轻轻的动作没有让陆莳感觉异样,颈间的湿热感反让陆莳不安的心放松下来,她轻轻呼出一口气,楚染就已坐直身子。
阿秀恰好端着白粥入内,面色带着焦急,但见陆相好端端地坐在远处,就放下心来,将动作放轻了很多。
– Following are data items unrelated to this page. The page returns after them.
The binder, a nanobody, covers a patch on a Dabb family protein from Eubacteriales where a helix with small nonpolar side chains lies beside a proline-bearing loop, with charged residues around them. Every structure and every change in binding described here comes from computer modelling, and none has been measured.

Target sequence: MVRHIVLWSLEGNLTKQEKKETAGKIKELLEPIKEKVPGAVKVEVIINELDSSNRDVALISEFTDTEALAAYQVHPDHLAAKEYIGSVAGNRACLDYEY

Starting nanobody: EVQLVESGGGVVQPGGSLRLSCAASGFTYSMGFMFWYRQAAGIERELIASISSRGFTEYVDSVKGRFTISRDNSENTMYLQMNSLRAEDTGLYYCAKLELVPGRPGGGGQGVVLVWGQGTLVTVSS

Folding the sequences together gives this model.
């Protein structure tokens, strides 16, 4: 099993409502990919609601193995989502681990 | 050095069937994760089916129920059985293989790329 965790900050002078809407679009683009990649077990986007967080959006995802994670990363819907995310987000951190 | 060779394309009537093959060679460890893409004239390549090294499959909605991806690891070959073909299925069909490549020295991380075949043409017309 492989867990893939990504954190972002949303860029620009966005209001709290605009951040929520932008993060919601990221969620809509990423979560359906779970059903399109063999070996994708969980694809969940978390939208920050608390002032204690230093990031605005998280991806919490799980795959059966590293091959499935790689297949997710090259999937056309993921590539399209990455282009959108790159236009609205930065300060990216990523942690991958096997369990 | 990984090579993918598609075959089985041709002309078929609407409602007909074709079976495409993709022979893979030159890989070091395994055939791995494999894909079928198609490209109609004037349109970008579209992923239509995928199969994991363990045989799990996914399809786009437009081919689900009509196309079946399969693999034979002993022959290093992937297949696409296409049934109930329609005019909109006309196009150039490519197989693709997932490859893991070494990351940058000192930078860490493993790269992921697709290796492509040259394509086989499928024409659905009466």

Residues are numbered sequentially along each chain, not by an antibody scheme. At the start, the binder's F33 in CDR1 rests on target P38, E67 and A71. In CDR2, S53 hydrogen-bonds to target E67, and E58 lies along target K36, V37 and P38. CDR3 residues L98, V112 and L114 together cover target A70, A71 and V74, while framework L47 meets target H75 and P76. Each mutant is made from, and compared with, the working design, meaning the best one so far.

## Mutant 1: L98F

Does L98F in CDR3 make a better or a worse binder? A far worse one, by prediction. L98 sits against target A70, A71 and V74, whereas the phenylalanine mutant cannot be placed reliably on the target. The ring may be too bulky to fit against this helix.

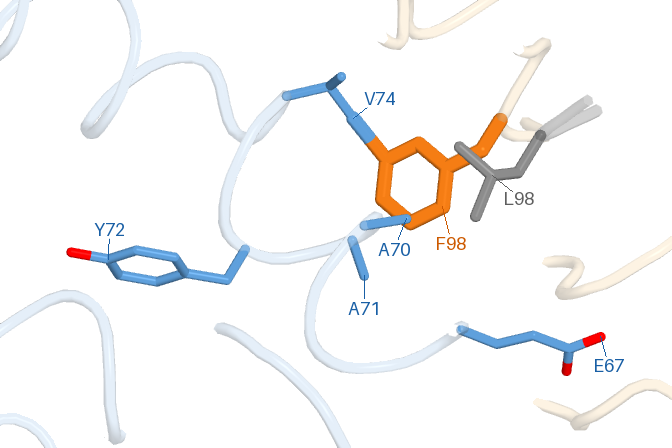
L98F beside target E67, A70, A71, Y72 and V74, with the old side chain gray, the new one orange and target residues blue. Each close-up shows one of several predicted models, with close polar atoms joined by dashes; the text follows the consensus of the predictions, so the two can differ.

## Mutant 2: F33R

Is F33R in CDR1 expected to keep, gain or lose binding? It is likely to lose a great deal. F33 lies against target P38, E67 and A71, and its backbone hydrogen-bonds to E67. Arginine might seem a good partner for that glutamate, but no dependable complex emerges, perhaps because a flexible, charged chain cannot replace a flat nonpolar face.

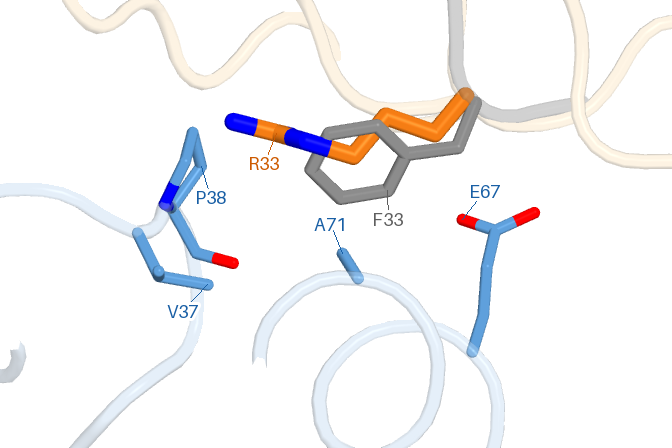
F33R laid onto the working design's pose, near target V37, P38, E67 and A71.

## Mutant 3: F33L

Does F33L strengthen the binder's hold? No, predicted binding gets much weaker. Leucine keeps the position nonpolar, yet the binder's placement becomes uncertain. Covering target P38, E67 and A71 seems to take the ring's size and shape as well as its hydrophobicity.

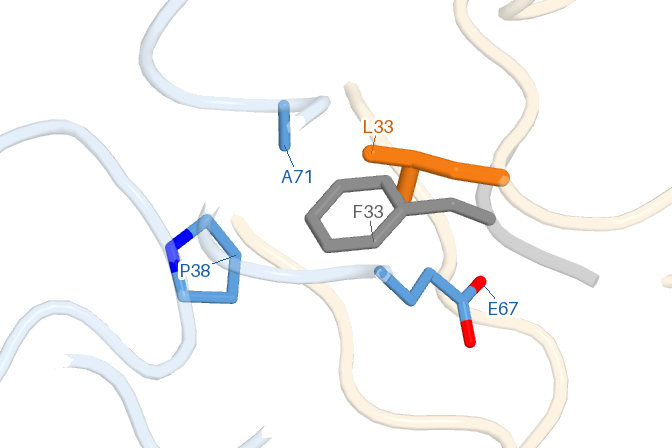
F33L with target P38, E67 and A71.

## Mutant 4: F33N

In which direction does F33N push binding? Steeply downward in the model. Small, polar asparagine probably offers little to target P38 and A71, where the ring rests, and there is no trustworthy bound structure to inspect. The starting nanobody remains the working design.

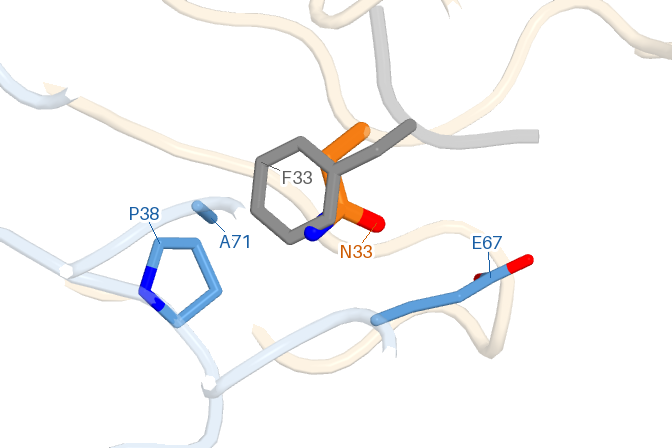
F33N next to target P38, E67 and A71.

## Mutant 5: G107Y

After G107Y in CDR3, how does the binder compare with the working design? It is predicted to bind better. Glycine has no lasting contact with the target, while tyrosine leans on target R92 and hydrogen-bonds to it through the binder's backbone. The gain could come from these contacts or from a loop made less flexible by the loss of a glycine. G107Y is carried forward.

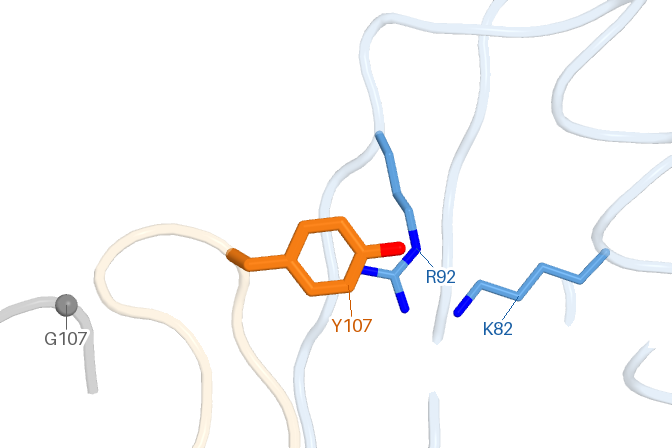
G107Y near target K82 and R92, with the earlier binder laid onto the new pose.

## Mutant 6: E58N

楚染接过粥,好心地提醒陆莳:“陆相的粥应当冷了,当换一份过来。”
这是又要支开阿秀?
陆莳道:“不用了,我饱了。”
楚染大口喝粥,小菜也可口,搭配正好,闻言就与阿秀道:“你们就是这么伺候丞相?晚上不吃,隔着一夜更容易伤了脾胃。”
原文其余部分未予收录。